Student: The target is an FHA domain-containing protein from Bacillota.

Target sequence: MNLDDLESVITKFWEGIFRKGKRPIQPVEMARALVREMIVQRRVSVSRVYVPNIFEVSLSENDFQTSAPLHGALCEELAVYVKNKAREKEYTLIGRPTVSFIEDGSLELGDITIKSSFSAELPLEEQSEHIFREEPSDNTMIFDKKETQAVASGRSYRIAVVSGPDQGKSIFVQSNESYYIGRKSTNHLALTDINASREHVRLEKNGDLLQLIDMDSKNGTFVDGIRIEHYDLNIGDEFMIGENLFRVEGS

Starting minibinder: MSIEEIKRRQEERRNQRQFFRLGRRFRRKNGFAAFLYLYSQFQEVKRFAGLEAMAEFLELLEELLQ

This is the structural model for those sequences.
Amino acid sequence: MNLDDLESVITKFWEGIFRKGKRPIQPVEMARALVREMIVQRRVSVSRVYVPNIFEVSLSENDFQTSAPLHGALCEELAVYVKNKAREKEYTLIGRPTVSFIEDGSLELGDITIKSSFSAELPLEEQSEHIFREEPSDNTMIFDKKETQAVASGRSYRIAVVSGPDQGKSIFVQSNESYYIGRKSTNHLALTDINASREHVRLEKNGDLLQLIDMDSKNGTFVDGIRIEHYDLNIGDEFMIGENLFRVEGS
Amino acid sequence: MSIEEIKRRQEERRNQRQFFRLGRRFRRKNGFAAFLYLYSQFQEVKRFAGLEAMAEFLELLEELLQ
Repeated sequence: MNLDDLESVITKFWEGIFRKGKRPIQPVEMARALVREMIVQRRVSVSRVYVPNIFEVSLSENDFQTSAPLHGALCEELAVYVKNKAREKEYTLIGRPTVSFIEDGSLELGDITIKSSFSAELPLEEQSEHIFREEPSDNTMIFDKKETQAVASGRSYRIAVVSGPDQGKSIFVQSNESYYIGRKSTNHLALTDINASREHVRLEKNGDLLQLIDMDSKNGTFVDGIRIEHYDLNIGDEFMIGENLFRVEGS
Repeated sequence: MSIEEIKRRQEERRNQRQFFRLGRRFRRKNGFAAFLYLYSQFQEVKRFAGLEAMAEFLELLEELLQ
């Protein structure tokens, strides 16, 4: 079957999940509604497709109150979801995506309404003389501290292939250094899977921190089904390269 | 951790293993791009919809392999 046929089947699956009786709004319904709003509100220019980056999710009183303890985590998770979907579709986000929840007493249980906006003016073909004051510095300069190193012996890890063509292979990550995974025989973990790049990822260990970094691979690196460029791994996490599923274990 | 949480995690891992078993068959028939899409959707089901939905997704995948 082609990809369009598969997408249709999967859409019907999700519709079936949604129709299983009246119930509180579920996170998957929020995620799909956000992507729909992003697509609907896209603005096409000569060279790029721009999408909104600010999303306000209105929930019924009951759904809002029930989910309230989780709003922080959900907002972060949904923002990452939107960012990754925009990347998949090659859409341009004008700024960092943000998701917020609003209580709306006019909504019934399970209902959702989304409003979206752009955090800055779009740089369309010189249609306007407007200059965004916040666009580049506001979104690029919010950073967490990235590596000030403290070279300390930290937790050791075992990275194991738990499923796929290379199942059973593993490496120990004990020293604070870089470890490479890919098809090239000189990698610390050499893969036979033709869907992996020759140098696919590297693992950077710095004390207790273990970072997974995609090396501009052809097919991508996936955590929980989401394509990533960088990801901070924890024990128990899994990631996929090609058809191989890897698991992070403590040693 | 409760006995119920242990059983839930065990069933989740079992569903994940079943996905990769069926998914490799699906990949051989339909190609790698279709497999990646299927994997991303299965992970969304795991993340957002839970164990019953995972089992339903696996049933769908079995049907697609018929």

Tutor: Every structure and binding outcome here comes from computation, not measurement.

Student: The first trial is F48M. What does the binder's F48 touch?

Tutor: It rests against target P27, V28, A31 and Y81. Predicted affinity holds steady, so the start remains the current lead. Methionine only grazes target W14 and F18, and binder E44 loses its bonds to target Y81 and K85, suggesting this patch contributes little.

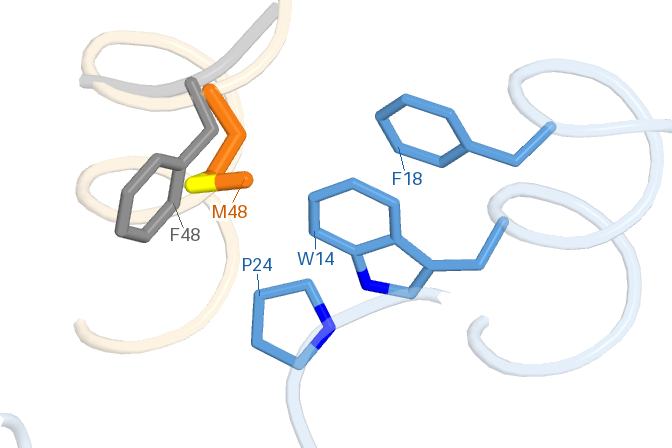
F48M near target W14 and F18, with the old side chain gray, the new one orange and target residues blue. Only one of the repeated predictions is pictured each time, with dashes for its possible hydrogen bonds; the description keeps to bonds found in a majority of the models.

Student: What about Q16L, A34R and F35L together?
·····
→ **Task goal**
Only the lines from the one containing "F48M near target" through the final line above should be duplicated, exactly as they stand.

→ **Answer for this exercise**
F48M near target W14 and F18, with the old side chain gray, the new one orange and target residues blue. Only one of the repeated predictions is pictured each time, with dashes for its possible hydrogen bonds; the description keeps to bonds found in a majority of the models.

Student: What about Q16L, A34R and F35L together?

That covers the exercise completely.